Aux foules où j´allais, un long frisson vivant
Me suivait, comme un bruit de feuilles dans le vent ;
Et ma beauté jetait des feux comme une armure.

Au large devant moi les coeurs fumaient d´amour ;
Froide, je traversais les désirs et les fièvres ;
Tout, drame ou comédie, avait lieu sur mes lèvres ;
Mon orgueil éternel demeurait sur la tour.

Du remords imbécile et lâche je n´ai cure,
Et n´ai cure non plus des fadasses pitiés.
Les larmes et le sang, je m´y lave les pieds !
Et je passe, fatale ainsi que la nature.

Je suis sans défaillance, et n´ai point d´abandons.
Ma chair n´est point esclave au vieux marché des villes.

Et l´homme, qui fait peur aux amantes serviles,
Sent que son maître est là quand nous nous regardons.

J´ai des jardins profonds dans mes yeux d´émeraude,
Des labyrinthes fous, d´où l´on ne revient point.
De qui me croit tout près je suis toujours si loin,
Et qui m´a possédée a possédé la Fraude.

Mes sens, ce sont des chiens qu´au doigt je fais coucher,
Je les dresse à forcer la proie en ses asiles ;
Puis, l´ayant étranglée, ils attendent, dociles,
Que mes yeux souverains leur disent d´y toucher.

Je voudrais tous les coeurs avec toutes les âmes !
Je voudrais, chasseresse aux féroces ardeurs,
Entasser à mes pieds des coeurs, encor des coeurs
Et je distribuerais mon butin rouge aux femmes !

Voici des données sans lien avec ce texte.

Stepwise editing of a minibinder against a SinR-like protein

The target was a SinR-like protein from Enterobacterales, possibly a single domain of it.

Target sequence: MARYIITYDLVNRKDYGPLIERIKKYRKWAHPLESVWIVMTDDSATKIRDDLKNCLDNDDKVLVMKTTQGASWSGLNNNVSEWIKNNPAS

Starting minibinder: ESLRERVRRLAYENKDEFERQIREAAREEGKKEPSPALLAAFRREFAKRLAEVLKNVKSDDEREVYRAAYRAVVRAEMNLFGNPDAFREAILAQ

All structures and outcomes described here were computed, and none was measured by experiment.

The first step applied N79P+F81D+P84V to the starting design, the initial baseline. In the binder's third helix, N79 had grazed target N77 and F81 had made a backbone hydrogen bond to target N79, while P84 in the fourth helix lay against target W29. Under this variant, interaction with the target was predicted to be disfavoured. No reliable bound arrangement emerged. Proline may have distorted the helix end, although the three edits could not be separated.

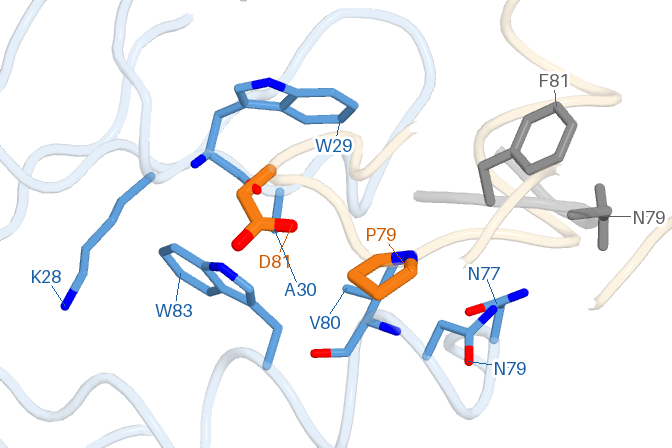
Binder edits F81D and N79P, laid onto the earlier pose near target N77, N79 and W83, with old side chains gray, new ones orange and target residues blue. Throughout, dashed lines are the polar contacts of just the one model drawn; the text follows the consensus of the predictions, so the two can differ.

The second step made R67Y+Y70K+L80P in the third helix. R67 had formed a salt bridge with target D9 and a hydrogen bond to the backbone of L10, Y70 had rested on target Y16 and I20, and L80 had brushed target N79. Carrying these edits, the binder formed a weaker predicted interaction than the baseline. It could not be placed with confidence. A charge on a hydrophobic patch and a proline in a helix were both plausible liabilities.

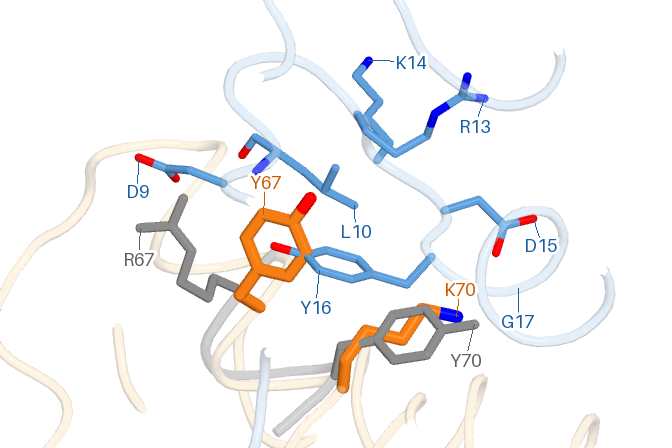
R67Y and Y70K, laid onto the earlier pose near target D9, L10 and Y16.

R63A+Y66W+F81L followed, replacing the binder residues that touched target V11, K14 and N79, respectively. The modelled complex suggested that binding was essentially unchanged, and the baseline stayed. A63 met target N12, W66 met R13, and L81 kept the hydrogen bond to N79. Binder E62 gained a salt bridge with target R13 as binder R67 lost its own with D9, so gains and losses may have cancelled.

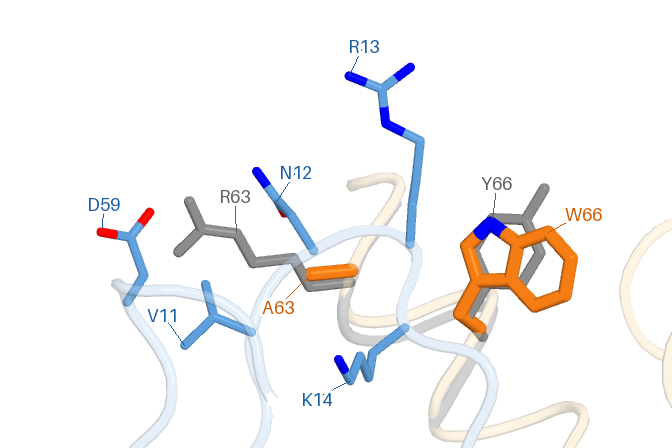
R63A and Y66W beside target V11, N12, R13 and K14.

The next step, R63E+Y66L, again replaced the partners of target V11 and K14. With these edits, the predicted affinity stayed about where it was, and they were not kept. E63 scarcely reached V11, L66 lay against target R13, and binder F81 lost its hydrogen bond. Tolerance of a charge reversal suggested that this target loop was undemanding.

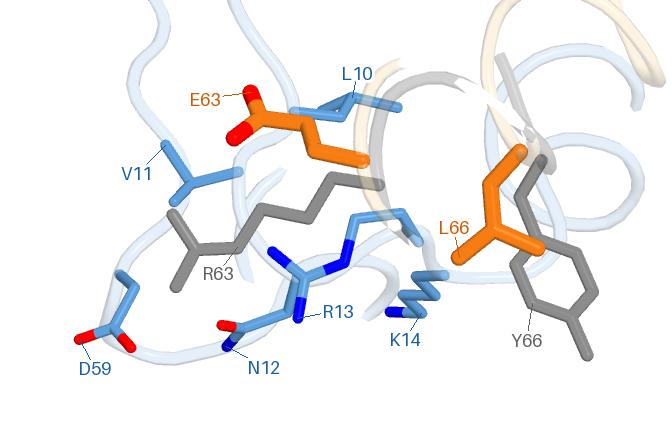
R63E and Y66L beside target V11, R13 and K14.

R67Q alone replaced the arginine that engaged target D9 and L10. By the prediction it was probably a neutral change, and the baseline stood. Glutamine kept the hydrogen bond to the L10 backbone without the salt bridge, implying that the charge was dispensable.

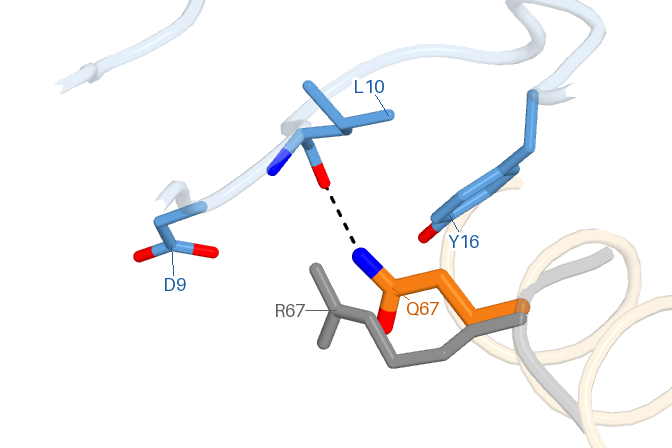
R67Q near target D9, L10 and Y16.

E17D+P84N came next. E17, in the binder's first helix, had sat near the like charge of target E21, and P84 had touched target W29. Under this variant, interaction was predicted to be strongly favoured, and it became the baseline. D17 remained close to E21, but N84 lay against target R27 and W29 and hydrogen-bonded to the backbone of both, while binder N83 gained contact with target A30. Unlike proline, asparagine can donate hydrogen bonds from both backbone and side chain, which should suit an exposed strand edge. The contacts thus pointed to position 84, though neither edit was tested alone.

Je traîne, magnifique, un lourd manteau d´ennui,
Où s´étouffe le bruit des sanglots et des râles.
Les flammes qu´en passant j´allume aux yeux des mâles,
Sont des torches de fête en mon coeur plein de nuit.

La haine me plaît mieux, étant moins puérile.

Mère, épouse, non pas : ni femelle vraiment !
Je veux que mon corps, vierge ainsi qu´un diamant,
A jamais comme lui soit splendide et stérile.

Mon orgueil est ma vie, et mon royal trésor ;
Et jusque sur le marbre, où je m´étendrai froide,
Je veux garder, farouche, aux plis du linceul roide,
Une bouche scellée, et qui dit non encor.